An Easy Target to Enable Republican Re-Domination

President Bill Clinton was a great President at all the things that matter, but the Republican/Christian Coalition machine managed to distract the world by pointing at Clinton's sexual life. It was an easy snipe, everyone in the political business knew of Clinton's rockstar sexual activities long before he got in the White House. I was amongst the movers and shakers in 1986 (working with John Gorman in North Little Rock Arkansas ) that decided not to back his run for the White House till a lot of people were silenced with payoffs.

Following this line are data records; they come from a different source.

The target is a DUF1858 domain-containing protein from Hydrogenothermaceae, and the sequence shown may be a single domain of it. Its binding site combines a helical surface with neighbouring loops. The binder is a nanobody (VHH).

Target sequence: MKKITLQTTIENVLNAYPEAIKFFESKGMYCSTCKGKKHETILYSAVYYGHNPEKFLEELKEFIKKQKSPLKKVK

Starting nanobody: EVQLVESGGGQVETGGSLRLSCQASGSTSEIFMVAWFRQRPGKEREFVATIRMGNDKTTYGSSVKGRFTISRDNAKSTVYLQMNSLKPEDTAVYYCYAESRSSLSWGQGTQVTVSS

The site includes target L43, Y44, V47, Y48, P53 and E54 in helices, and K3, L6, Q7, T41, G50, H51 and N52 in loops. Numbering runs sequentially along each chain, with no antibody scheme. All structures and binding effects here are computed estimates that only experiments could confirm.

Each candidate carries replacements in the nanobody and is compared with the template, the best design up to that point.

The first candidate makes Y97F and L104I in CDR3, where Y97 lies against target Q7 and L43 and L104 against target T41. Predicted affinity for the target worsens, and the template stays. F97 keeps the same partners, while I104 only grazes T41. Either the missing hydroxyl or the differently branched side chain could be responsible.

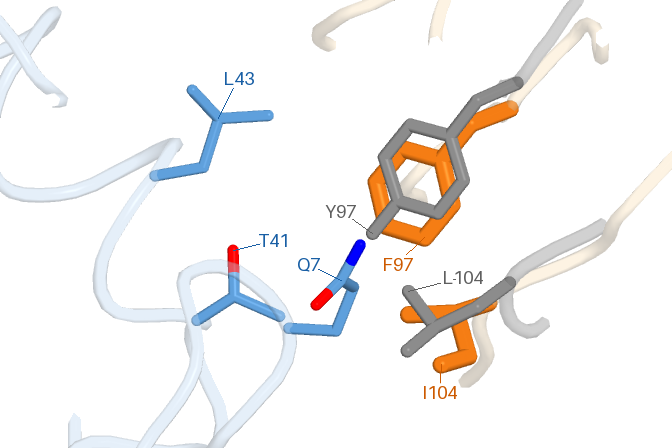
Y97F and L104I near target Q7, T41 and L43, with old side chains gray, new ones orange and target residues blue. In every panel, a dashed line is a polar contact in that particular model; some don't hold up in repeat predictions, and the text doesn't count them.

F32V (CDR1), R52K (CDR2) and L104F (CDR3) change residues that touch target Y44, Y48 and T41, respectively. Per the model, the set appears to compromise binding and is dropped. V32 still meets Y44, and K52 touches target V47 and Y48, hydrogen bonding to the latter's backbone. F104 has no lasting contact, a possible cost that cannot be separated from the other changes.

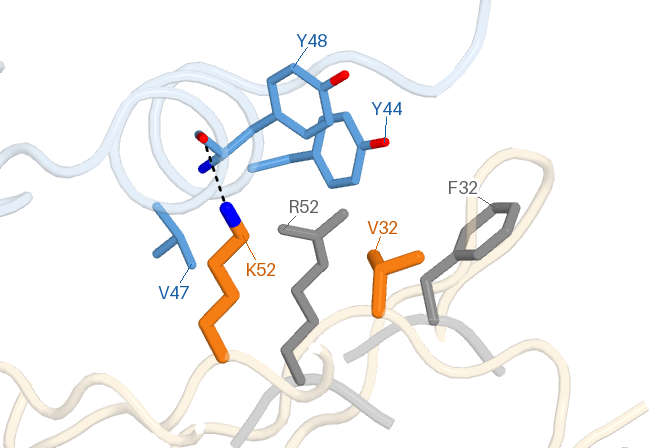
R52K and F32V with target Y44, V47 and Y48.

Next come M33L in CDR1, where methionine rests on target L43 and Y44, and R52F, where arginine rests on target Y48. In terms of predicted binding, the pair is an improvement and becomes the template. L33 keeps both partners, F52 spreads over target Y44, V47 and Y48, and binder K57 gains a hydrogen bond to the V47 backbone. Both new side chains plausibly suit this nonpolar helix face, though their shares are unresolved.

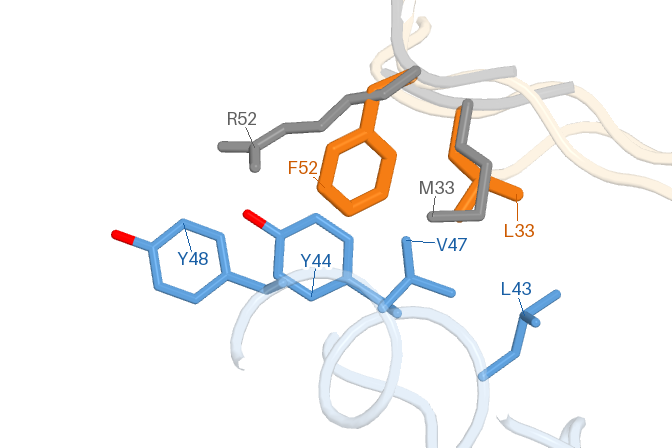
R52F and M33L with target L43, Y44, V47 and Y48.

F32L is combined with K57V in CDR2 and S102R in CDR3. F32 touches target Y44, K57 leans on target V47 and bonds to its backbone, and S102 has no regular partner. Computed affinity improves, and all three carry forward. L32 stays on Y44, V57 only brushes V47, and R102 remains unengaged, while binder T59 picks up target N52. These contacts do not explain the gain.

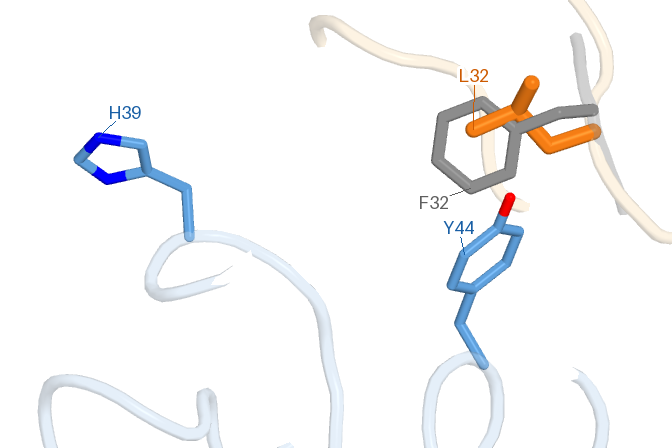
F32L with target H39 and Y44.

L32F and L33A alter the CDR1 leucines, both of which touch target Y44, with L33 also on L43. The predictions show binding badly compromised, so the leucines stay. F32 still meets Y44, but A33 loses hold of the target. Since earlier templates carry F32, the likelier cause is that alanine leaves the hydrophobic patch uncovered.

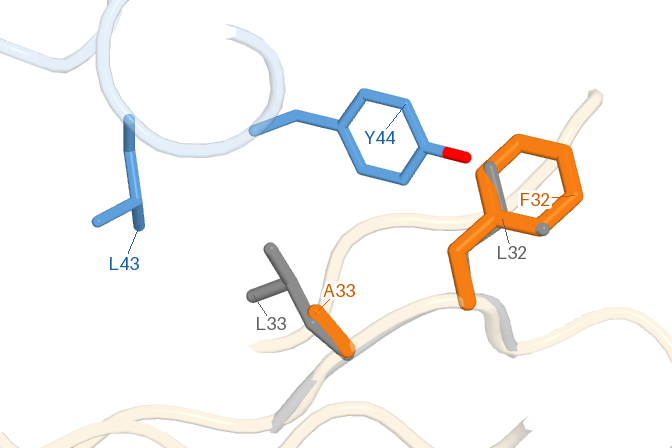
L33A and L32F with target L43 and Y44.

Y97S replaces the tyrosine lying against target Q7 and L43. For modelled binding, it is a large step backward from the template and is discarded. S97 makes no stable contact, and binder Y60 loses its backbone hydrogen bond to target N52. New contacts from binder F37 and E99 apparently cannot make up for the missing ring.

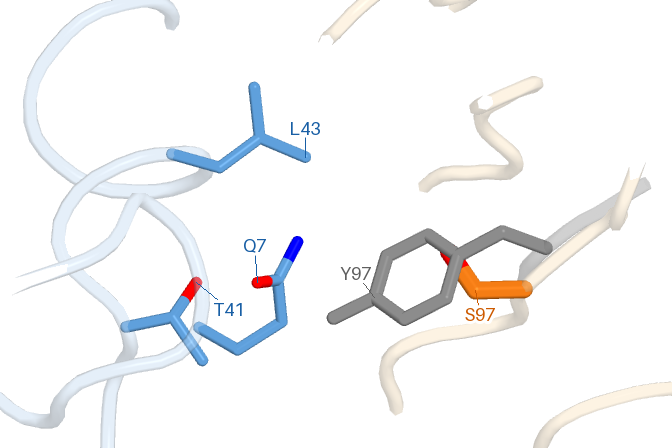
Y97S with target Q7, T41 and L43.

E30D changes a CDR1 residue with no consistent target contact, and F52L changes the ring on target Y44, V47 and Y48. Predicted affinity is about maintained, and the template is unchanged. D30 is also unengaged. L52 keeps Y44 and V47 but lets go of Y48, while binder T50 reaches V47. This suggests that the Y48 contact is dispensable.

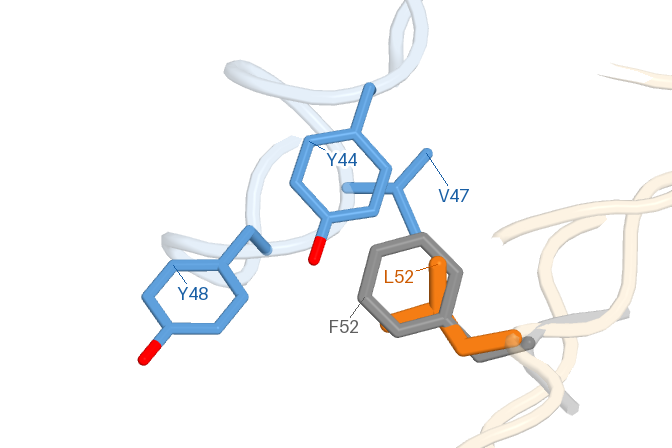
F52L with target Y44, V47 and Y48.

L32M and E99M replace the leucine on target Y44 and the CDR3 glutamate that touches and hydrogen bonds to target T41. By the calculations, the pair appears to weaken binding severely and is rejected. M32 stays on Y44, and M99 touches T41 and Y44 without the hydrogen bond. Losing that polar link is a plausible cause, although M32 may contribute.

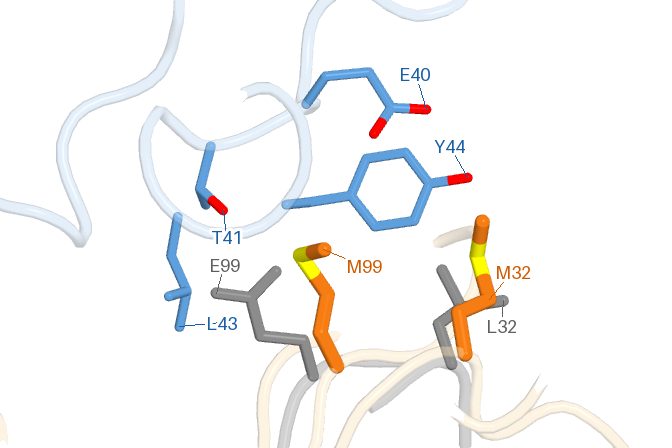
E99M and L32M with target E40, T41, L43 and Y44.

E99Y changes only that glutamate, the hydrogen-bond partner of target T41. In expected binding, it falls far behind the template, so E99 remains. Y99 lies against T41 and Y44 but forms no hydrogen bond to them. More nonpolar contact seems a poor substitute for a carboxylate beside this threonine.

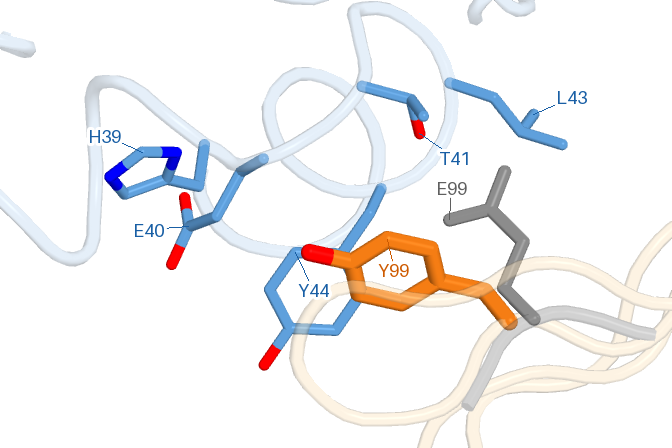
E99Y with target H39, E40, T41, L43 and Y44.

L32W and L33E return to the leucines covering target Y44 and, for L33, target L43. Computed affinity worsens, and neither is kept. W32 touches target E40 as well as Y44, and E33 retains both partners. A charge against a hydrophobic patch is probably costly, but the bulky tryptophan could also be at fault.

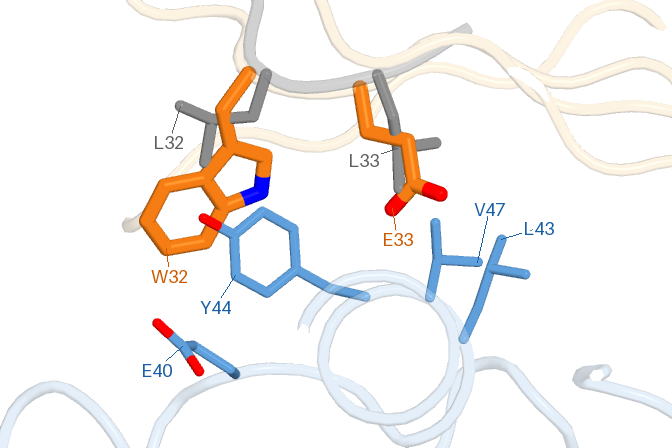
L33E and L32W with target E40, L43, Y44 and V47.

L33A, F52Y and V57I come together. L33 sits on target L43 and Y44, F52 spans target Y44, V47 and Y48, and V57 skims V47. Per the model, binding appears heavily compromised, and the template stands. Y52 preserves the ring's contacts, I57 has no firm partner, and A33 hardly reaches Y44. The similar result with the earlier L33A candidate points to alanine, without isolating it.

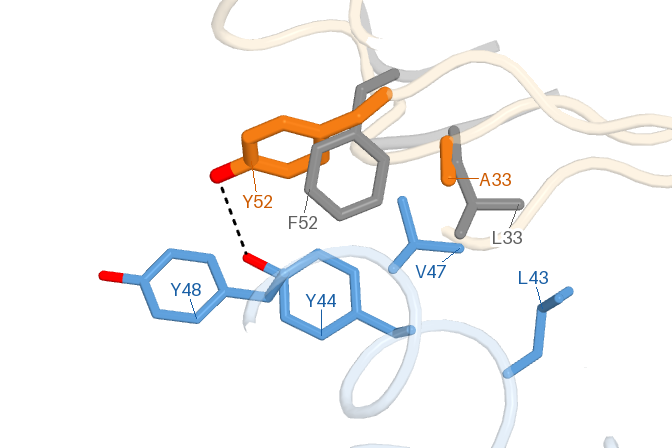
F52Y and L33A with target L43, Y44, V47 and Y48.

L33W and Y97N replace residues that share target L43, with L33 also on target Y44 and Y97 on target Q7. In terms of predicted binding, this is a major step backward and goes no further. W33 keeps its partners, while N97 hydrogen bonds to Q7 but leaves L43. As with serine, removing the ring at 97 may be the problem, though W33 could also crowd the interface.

Now the Republican machine has to be salivating at the chance to make a fun and easy crushing of another Democratic tenure, using the same achilles heel of semi-secret sexual life as the focus point. Then the Repubs can cash that in with sweep of Congress, and we'll be on our way to another single party domination of all three branches of government. Plus Rush Limbaugh will have loads of fun.

Its sick and sad. "MoveOn.org" was created as a political networking tool to encourage "moving on" past the preoccupation with the President's sex life as end-all metric of job performance. I wish both Clintons had not triangulated in this one topic. They could have done like Bloomberg ( pot smoking: " Yeah I did, and I liked it") and Schwarzenegger (sex with millions, and always honest about it) . Such a stance crushes the offense, and moves the job performance evaluation of politicians back to whether they keep streets safe, paved, and pleasurable places.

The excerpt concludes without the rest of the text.